Data records
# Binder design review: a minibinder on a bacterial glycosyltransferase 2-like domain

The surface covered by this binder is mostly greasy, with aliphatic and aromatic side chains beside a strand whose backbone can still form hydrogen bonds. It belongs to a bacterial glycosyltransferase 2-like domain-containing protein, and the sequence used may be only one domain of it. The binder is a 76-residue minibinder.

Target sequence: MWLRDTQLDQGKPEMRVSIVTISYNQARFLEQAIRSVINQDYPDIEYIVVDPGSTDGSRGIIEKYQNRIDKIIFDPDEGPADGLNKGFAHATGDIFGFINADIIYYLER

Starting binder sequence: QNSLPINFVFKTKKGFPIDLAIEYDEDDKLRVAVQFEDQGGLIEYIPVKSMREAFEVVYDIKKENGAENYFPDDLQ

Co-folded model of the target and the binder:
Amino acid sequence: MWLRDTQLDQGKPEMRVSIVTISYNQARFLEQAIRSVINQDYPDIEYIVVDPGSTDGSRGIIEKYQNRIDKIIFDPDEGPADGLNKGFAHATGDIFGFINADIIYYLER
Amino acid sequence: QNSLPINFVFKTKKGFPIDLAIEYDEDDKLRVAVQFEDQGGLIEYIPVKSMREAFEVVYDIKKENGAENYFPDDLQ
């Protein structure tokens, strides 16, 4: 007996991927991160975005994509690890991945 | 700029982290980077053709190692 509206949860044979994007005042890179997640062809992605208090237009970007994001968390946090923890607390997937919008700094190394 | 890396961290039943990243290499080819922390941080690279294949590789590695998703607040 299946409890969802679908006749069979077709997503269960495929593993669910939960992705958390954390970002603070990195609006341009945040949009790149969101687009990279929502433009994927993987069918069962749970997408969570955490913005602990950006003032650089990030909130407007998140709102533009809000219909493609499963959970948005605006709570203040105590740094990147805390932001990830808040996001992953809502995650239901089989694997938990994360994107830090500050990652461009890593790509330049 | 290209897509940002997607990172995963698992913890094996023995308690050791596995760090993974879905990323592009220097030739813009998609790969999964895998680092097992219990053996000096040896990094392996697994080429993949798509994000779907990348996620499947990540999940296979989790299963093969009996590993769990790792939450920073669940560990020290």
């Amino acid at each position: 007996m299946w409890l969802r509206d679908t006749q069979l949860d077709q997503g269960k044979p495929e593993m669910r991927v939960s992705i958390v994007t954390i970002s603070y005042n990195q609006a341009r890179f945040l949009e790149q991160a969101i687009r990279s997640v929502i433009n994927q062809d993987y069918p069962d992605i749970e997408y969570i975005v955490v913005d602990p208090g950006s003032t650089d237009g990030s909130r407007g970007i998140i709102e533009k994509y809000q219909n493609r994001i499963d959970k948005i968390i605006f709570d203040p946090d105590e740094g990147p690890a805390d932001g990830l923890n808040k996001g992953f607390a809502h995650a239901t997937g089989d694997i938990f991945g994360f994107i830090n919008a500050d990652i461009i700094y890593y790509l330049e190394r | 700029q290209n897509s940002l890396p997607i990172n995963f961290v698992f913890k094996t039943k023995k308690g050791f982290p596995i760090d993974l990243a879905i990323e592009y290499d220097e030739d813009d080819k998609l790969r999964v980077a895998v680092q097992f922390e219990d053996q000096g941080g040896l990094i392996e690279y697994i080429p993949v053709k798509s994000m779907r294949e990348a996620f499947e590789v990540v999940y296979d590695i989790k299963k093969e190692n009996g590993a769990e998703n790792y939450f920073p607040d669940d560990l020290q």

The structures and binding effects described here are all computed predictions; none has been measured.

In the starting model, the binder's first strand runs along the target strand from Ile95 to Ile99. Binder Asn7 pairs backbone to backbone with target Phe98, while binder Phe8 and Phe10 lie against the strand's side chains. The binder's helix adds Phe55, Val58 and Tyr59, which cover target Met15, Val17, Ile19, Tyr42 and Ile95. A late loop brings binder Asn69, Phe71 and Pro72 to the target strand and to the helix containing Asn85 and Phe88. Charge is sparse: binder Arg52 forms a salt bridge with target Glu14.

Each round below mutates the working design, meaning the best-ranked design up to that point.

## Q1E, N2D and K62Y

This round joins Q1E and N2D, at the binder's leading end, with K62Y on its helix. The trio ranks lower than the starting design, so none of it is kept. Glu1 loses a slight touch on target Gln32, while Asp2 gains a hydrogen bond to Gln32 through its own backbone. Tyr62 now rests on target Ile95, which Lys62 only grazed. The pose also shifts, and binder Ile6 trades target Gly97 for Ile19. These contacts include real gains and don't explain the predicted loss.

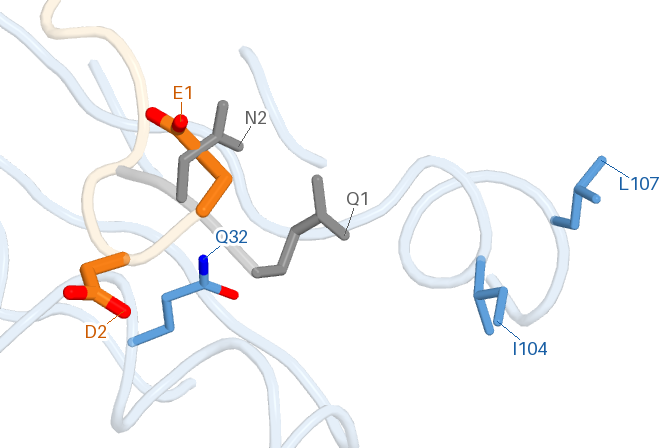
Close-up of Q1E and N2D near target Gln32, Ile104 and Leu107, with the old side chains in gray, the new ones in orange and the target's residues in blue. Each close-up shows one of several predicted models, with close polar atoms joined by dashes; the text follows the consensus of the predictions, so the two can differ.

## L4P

#### WHAT YOU SHOULD DO
The answer should be all lines from the entries above that hold the word "side".

#### SOLUTION TO THE EXERCISE
The surface covered by this binder is mostly greasy, with aliphatic and aromatic side chains beside a strand whose backbone can still form hydrogen bonds. It belongs to a bacterial glycosyltransferase 2-like domain-containing protein, and the sequence used may be only one domain of it. The binder is a 76-residue minibinder.
In the starting model, the binder's first strand runs along the target strand from Ile95 to Ile99. Binder Asn7 pairs backbone to backbone with target Phe98, while binder Phe8 and Phe10 lie against the strand's side chains. The binder's helix adds Phe55, Val58 and Tyr59, which cover target Met15, Val17, Ile19, Tyr42 and Ile95. A late loop brings binder Asn69, Phe71 and Pro72 to the target strand and to the helix containing Asn85 and Phe88. Charge is sparse: binder Arg52 forms a salt bridge with target Glu14.
Close-up of Q1E and N2D near target Gln32, Ile104 and Leu107, with the old side chains in gray, the new ones in orange and the target's residues in blue. Each close-up shows one of several predicted models, with close polar atoms joined by dashes; the text follows the consensus of the predictions, so the two can differ.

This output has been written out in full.